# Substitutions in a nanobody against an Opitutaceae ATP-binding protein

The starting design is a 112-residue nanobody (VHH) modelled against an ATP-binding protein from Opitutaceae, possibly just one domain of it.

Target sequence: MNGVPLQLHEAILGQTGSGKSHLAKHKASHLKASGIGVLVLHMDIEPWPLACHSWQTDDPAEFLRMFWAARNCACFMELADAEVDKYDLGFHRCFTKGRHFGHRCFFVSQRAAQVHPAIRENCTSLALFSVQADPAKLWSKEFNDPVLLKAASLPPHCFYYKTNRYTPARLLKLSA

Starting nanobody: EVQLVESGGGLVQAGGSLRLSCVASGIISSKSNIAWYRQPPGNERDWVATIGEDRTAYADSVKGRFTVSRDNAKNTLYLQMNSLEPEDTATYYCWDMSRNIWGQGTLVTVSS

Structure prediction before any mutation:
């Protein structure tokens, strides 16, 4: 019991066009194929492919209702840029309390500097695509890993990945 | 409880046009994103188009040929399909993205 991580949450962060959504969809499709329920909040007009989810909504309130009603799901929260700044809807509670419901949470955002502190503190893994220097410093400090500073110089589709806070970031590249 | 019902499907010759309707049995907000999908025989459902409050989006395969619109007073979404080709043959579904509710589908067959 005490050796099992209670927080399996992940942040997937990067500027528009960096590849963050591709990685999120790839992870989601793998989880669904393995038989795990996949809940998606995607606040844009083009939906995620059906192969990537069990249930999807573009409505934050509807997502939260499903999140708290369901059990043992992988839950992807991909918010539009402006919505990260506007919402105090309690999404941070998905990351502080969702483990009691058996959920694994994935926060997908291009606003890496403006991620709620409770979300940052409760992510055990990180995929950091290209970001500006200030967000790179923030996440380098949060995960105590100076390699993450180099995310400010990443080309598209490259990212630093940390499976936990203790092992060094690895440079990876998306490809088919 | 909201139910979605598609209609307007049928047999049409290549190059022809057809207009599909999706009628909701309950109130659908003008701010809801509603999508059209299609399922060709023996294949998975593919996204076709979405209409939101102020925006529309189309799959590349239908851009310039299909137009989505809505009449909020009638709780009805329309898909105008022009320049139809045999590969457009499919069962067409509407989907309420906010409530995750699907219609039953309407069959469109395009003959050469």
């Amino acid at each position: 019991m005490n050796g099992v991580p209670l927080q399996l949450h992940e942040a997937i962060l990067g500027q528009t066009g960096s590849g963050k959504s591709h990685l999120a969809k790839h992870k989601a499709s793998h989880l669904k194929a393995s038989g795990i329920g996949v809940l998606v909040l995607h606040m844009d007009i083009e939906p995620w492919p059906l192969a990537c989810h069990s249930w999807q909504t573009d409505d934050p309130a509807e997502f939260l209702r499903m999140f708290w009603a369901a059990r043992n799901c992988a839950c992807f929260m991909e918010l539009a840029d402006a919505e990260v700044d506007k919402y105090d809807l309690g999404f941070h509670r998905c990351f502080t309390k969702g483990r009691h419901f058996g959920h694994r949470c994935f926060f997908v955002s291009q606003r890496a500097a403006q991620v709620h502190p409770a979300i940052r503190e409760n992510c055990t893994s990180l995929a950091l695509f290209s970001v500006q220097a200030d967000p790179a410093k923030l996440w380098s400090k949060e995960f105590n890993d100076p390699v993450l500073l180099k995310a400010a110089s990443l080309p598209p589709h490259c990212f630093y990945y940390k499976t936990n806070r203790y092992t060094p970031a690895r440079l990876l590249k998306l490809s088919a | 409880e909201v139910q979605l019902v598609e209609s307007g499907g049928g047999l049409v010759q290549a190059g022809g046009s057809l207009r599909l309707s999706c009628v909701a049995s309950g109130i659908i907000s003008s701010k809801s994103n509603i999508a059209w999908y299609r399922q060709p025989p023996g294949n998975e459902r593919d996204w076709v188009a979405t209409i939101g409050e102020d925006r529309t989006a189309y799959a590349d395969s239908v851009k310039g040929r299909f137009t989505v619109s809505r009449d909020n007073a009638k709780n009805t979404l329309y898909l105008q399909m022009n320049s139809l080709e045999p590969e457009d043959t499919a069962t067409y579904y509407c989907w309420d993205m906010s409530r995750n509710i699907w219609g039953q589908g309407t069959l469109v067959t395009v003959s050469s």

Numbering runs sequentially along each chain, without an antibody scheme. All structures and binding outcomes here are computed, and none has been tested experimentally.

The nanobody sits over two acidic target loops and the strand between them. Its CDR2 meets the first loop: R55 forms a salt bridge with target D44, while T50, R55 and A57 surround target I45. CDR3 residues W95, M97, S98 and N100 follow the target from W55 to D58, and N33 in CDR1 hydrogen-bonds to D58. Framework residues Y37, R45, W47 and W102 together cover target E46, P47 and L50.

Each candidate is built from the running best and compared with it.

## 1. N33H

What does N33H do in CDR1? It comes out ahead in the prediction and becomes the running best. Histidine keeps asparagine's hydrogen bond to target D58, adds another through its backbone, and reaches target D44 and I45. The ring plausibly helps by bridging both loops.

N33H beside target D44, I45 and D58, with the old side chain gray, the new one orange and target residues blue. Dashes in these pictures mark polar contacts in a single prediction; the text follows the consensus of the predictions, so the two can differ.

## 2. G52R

**********

Nothing but the lines from the one containing "N33H beside target" through the end of the entries belongs in the answer; repeat them exactly.

N33H beside target D44, I45 and D58, with the old side chain gray, the new one orange and target residues blue. Dashes in these pictures mark polar contacts in a single prediction; the text follows the consensus of the predictions, so the two can differ.

## 2. G52R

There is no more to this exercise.